Tulip Downloads $13M Round, Led by NEA, for Manufacturing Apps

Robots and other automation technologies are a growing presence on factory floors, but there are still opportunities to equip human workers with new tools to help them perform better.

That’s part of the pitch from Tulip, a startup with roots at MIT, which today announced it received a $13 million investment to help it sell digital products to manufacturers. The Series A round was led by New Enterprise Associates, with contributions from Pitango Venture Capital and individual investors.

Tulip’s software connects with devices, sensors, and equipment on the shop floor, helping manufacturers collect data in real time so they can improve production processes and boost their bottom lines. Or that’s the goal, at least. The Somerville, MA-based company’s software platform enables manufacturers to develop their own apps and other digital tools to help with tasks such as training machine operators, providing production workers with interactive instructions, monitoring equipment, and tracking product quality.

The startup fits into some major trends in manufacturing, as companies install more sensors on factory floors, connect their equipment to the Internet, and use software to try and boost operations. Enabling the industrial “Internet of Things” is a growing focus for big companies such as GE, IBM, Siemens, and PTC.

Tulip has its work cut out challenging the larger, more established providers of manufacturing software. Tulip co-founder Rony Kubat says part of the company’s focus is on making software that is more “flexible” and “designed for the everyday usage of the manufacturing engineer.”

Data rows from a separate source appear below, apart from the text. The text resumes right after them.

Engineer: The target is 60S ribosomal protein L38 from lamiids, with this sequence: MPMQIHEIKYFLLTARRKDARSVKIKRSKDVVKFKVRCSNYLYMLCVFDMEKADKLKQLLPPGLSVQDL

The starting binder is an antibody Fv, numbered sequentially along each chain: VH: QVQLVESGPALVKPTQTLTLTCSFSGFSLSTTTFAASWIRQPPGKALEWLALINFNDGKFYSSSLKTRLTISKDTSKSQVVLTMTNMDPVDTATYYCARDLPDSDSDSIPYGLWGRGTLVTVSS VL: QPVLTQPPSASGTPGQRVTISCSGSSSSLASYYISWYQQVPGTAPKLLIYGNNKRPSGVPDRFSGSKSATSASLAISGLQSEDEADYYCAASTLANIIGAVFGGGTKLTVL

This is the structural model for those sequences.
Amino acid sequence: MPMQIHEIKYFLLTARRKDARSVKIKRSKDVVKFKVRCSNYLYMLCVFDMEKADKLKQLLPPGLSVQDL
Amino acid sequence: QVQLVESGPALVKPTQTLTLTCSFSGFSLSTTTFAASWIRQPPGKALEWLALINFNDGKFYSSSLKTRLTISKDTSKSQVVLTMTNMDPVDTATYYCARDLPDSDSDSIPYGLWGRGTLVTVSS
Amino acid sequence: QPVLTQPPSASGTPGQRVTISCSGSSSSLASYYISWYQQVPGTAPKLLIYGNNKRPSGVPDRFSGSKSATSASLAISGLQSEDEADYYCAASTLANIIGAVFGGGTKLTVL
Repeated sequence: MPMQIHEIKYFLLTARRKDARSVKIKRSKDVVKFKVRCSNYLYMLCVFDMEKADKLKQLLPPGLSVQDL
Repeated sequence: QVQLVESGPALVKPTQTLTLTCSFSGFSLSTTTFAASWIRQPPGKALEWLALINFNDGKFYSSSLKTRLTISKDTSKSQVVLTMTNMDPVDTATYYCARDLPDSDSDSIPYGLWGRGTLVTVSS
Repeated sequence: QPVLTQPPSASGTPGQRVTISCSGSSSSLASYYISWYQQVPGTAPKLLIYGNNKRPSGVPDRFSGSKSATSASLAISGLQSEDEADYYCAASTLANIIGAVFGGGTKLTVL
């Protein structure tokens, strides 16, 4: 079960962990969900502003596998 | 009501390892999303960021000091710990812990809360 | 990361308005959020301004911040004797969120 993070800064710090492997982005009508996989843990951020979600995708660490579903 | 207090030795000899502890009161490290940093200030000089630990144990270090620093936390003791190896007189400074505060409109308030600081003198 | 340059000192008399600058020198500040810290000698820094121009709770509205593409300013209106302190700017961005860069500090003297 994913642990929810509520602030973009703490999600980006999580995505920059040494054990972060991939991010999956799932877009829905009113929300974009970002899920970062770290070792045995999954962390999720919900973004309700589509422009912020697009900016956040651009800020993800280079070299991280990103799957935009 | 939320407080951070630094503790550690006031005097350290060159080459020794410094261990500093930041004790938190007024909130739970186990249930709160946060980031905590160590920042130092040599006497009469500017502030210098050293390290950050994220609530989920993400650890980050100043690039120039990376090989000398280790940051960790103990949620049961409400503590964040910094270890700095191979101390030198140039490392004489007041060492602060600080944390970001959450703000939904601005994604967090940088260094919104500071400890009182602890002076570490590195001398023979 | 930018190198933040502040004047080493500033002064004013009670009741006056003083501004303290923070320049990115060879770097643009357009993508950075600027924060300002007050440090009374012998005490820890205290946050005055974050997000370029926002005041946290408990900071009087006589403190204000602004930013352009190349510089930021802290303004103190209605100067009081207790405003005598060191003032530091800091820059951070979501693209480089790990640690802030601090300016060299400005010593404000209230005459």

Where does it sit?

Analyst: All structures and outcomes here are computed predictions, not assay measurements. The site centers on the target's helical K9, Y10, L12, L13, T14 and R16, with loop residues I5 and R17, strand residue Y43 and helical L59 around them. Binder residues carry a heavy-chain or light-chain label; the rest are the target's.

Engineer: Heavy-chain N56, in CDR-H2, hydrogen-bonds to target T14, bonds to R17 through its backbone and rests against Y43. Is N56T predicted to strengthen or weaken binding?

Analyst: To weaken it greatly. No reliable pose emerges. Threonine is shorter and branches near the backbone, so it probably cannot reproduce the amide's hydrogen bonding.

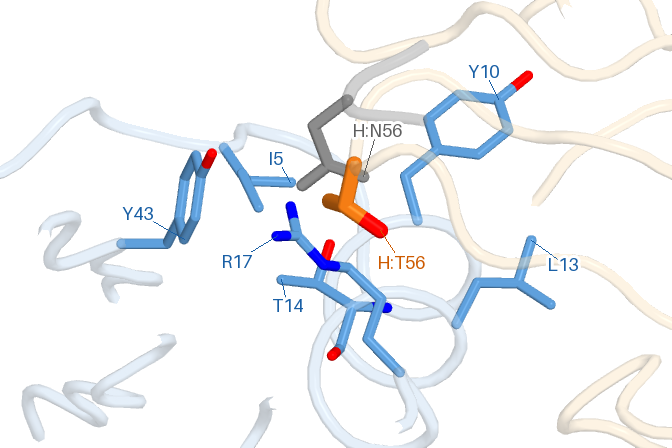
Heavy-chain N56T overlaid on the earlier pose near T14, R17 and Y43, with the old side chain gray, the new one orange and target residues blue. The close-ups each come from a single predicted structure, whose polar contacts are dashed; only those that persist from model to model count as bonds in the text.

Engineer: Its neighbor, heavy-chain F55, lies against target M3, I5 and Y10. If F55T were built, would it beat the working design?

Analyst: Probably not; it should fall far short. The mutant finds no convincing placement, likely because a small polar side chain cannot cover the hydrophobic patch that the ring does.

Tulip has about two dozen customers in six countries, Kubat says. Those companies work in electronics, aerospace, defense, medical devices, shoes, pharmaceuticals, and contract manufacturing. Customers are seeing tangible benefits, Kubat says. An analysis of Tulip’s impact on contract manufacturer Jabil’s operations found that within the first four weeks, its software helped increase Jabil’s production yield while reducing the frequency of quality issues in parts assembly, Tulip says.

When asked if increased factory automation diminishes the prospects for Tulip, Kubat doesn’t sound worried. “There will always be a trend toward automation where it makes sense,” he says. “But the manual operations, they’re not going to go away.”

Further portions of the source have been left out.